Basically, Moon has swiped the initiative in the North Korea situation away from Donald Trump, which has to be a good thing. The losers here have been US and Japanese hawks, but those people would kill millions if they actually got their way so screw them.



A Wednesday ruling from the Libyan Supreme Court blocking lower court legal challenges to the country’s draft constitution puts the country on track to hold a referendum on the constitution soon and ideally to hold elections under the constitution by the end of the year. However, those arrangements still need to be negotiated between Libya’s competing governments, and it is still possible that a legal challenge could emerge at the Supreme Court that would gum up the process. There are also logistical questions about holding a national referendum vote in a country that’s still at war. Perhaps that’s why a United Nations expert panel has determined that there is still no political solution to the Libyan civil war on the table in the near future.
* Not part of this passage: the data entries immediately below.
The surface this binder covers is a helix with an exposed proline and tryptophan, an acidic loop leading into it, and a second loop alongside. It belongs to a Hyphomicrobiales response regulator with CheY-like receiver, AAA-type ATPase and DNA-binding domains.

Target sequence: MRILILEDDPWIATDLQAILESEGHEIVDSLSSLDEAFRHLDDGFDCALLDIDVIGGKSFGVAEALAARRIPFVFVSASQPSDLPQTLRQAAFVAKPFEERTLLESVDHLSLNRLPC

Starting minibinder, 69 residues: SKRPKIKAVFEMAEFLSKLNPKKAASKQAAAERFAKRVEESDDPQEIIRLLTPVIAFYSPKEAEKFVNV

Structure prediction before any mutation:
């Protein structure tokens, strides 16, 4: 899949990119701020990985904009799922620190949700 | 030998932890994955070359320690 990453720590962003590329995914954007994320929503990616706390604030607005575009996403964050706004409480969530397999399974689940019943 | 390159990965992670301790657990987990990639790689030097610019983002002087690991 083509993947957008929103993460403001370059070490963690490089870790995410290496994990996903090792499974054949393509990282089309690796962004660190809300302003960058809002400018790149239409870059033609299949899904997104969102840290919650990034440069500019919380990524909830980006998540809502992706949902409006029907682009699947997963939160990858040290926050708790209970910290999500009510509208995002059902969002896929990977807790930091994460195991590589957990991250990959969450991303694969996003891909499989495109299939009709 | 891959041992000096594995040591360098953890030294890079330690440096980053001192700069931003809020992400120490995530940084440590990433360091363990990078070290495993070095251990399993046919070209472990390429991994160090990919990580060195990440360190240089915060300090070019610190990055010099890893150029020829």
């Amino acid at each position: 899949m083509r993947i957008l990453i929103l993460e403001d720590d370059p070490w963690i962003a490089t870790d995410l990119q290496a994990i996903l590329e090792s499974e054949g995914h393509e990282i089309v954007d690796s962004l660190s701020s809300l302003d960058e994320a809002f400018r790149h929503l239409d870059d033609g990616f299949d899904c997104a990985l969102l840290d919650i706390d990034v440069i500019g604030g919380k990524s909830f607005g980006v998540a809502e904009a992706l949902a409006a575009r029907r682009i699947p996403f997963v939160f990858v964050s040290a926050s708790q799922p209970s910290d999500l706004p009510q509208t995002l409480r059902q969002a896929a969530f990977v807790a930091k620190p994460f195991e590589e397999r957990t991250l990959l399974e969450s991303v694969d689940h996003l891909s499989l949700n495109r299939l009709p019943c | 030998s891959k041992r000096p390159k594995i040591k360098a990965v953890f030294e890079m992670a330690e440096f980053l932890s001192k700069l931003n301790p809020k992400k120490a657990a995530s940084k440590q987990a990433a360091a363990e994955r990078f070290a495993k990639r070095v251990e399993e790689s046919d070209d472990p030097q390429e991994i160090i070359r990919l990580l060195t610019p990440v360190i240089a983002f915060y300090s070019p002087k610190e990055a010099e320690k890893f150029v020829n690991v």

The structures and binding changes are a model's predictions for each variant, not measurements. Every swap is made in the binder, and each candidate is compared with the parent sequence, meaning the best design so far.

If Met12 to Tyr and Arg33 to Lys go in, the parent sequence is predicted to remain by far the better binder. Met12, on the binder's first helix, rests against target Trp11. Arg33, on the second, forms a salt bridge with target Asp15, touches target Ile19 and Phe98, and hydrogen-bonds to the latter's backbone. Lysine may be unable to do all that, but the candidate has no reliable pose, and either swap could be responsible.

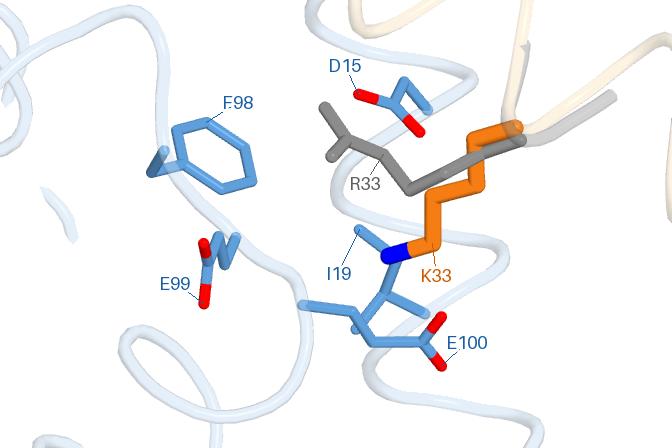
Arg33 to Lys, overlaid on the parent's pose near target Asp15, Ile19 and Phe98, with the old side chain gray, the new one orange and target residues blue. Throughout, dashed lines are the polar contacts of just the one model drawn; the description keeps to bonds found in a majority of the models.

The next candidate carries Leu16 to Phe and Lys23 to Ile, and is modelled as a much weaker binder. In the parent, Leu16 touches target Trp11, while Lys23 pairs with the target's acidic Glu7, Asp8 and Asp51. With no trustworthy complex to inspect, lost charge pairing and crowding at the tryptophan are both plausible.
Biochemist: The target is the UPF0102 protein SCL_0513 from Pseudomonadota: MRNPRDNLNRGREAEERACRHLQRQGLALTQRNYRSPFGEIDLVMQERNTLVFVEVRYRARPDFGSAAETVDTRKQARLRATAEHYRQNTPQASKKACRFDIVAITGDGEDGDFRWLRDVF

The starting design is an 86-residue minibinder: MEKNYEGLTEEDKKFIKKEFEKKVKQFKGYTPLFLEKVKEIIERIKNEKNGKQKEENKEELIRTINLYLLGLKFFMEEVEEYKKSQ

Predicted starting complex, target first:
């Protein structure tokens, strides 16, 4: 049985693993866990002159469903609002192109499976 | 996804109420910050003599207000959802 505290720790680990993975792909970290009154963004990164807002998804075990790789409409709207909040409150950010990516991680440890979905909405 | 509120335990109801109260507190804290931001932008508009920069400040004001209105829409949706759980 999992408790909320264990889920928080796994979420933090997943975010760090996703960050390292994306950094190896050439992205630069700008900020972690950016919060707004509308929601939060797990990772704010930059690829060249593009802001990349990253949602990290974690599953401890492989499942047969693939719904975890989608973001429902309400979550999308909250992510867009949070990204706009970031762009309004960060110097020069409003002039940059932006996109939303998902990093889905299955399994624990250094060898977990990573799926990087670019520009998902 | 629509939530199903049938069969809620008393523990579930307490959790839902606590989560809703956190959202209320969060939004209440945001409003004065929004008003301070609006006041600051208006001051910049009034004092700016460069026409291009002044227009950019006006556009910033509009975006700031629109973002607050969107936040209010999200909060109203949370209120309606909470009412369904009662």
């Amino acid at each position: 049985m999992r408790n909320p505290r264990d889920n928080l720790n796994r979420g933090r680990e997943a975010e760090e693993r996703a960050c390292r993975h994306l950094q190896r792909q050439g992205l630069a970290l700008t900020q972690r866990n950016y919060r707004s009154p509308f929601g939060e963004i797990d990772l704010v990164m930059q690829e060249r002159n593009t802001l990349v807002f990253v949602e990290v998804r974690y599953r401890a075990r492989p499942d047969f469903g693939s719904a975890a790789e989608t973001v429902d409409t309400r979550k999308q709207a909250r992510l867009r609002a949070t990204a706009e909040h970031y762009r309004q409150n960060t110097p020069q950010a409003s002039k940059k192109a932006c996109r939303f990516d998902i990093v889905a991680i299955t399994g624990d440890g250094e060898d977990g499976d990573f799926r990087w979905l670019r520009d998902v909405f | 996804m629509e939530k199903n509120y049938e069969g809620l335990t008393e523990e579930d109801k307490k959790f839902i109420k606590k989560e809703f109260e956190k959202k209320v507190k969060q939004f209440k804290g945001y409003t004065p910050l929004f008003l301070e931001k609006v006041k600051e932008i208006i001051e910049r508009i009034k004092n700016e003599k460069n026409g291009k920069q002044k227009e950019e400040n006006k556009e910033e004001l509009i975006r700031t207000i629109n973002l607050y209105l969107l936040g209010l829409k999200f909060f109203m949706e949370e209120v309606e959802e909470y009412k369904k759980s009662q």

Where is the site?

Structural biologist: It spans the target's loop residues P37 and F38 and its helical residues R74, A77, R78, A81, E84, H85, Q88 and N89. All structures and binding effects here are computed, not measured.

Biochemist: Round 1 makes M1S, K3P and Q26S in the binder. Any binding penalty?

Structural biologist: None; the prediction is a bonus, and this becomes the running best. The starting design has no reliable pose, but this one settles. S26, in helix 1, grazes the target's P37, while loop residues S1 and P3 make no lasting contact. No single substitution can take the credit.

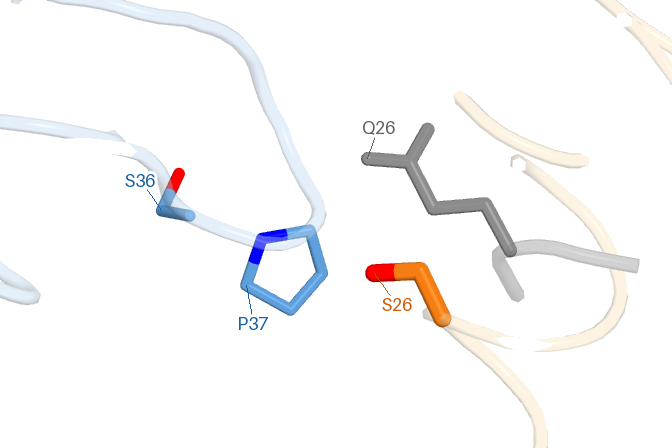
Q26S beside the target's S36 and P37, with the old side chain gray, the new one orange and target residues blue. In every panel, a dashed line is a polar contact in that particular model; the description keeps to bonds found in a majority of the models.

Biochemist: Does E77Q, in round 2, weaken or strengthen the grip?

Algeria’s public sector unions have called a general strike–affecting schools and hospitals among other things–over high inflation and stagnant wages.


Longtime Zimbabwean opposition leader Morgan Tsvangirai died on Wednesday of cancer. He was 65 years old. Tsvangirai spent most of his political career as the only game in town in terms of standing up to Robert Mugabe and came close to unseating Mugabe in the 2008 presidential election–one wonders how Mugabe would have dealt with that–so at least he lived long enough to see the end of Mugabe’s reign. His death leaves the already weak Zimbabwean opposition scrambling for a new standard bearer.


You officially won’t have Jacob Zuma to kick around anymore. South Africa’s (now former) president resigned “with immediate effect” on Wednesday. He most likely will not be missed. Zuma was going to lose a no confidence vote in parliament, perhaps as soon as Thursday, and probably spent Wednesday morning watching news that the home of his political patrons, the Gupta family, had been raided by police investigating corruption charges that tie directly to Zuma himself. Now the question becomes whether he’ll be immediately succeeded by new African National Congress party leader (and current acting president, I guess) Cyril Ramaphosa, or if there will be an interim president installed until next year’s election. Most likely it will be the former.